Backers of next-generation nuclear reactors, including the Biden administration, say the technology is crucial to fight climate change. Critics say they are more expensive than renewable energy and energy storage technologies and take too long to develop. The X-energy plant will provide a Dow facility with process heat and power to make products. Dow, a chemicals company, makes a wide variety of products including polyethylene used in packaging, paints, and foams.
"X-energy’s collaboration with Dow brings added significance because of the immense opportunity to further reduce emissions in the energy-intensive industrial sector," said X-energy Chief Executive Clay Sell.

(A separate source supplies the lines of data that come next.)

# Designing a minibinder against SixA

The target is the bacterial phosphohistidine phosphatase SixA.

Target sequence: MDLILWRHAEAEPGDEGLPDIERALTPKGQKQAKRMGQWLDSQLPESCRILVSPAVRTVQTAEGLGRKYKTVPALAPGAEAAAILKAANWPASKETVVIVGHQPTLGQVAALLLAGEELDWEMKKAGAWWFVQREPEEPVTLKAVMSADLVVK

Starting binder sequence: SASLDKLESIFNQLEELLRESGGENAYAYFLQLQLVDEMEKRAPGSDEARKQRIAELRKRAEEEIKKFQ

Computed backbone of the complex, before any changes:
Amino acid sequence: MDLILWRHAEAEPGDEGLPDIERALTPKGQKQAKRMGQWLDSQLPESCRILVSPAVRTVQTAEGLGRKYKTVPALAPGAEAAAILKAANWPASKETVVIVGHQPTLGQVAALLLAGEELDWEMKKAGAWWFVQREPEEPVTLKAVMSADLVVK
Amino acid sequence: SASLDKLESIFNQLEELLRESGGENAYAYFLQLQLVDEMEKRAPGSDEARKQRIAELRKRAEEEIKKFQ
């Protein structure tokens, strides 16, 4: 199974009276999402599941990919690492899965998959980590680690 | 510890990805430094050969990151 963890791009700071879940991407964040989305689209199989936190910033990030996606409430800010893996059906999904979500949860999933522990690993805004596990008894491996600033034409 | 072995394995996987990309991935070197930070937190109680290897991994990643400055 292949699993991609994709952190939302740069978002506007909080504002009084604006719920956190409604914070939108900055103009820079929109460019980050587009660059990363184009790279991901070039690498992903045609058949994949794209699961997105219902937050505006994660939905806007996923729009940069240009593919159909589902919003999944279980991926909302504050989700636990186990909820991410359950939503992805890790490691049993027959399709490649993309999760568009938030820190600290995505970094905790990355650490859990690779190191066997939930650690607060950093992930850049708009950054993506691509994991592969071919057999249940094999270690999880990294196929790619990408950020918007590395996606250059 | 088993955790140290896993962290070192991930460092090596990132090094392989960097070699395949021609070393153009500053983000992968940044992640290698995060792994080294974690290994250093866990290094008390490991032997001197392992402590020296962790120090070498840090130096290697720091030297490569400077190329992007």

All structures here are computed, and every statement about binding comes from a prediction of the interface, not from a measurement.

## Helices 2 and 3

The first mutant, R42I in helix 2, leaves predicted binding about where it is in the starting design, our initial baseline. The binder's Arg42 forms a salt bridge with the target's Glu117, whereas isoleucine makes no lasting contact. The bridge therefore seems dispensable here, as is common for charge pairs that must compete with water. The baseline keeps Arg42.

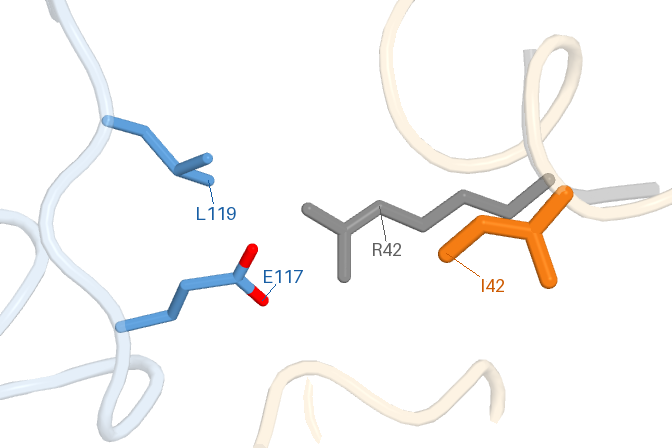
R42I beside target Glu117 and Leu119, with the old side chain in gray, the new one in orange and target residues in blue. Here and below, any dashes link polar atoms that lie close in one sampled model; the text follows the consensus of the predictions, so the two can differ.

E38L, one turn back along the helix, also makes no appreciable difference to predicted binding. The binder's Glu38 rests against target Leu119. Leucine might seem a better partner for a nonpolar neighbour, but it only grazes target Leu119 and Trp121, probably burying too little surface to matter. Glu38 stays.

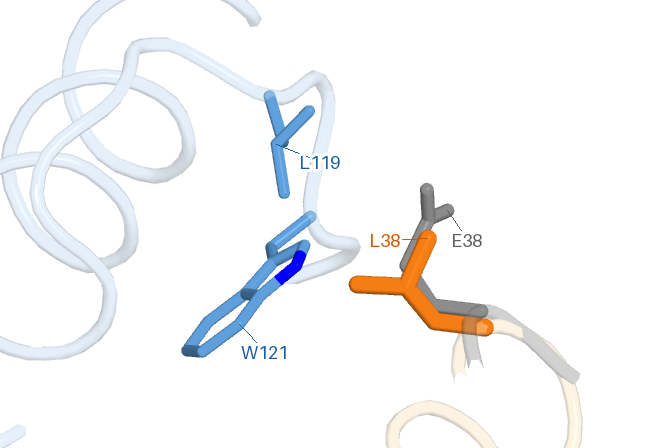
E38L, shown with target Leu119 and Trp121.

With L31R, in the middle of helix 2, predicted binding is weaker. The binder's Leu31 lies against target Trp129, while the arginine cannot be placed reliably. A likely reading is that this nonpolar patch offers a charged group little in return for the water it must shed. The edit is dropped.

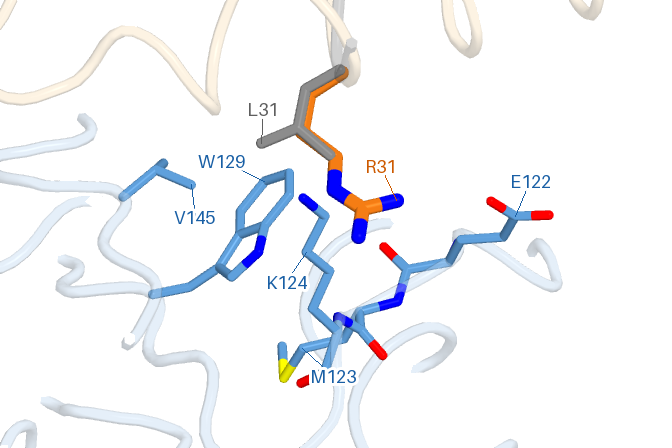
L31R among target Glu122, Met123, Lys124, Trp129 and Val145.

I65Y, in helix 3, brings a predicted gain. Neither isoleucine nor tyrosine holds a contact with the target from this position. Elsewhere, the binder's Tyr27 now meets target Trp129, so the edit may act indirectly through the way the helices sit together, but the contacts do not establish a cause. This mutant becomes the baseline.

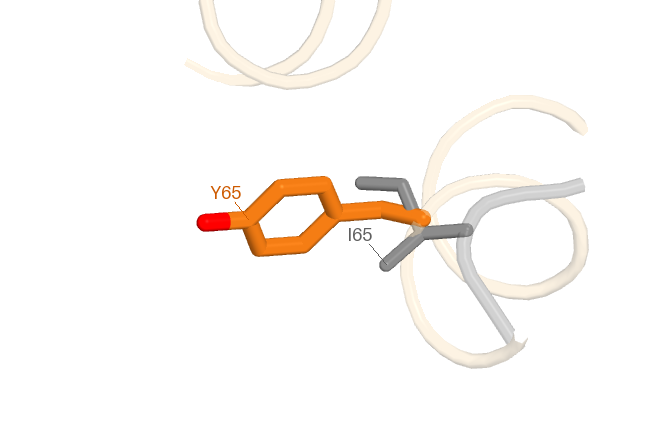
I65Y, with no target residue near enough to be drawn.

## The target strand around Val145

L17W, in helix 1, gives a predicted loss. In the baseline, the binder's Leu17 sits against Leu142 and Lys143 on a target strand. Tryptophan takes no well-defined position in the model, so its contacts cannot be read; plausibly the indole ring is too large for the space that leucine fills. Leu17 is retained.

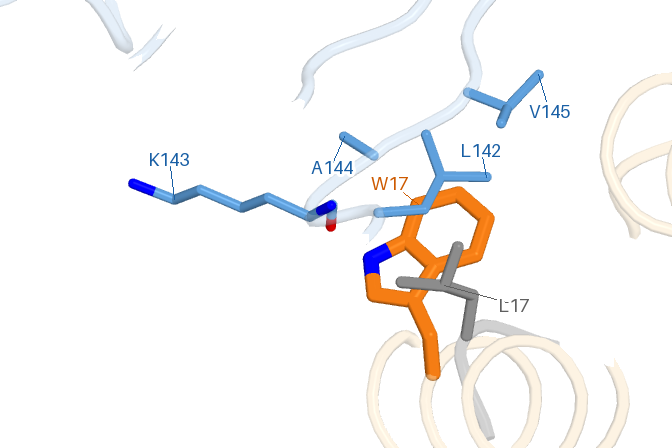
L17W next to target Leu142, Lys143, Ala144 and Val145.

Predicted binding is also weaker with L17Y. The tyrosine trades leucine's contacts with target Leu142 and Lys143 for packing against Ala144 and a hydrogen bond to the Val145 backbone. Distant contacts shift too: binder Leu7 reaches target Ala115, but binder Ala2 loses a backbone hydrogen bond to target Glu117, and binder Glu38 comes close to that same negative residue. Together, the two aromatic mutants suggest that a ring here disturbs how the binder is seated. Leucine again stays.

The reactors would likely be fueled by high assay low enriched uranium, or HALEU, of which Russia is the only producer. U.S. company Centrus Energy Corp is trying to produce a domestic source of HALEU.
The agreement includes up to $50 million for engineering work, up to half of which is eligible to be funded through the U.S. Department of Energy's Advanced Reactor Demonstration Program, and the other half by Dow. The companies will submit a construction application to the U.S. Nuclear Regulatory Commission. During the administration of Republican President Donald Trump in 2020, the Department of Energy selected X-energy to receive up to $1.2 billion in federal cost-shared funding to develop, license, build and demonstrate an operational advanced reactor and fuel fabrication facility by the end of the decade.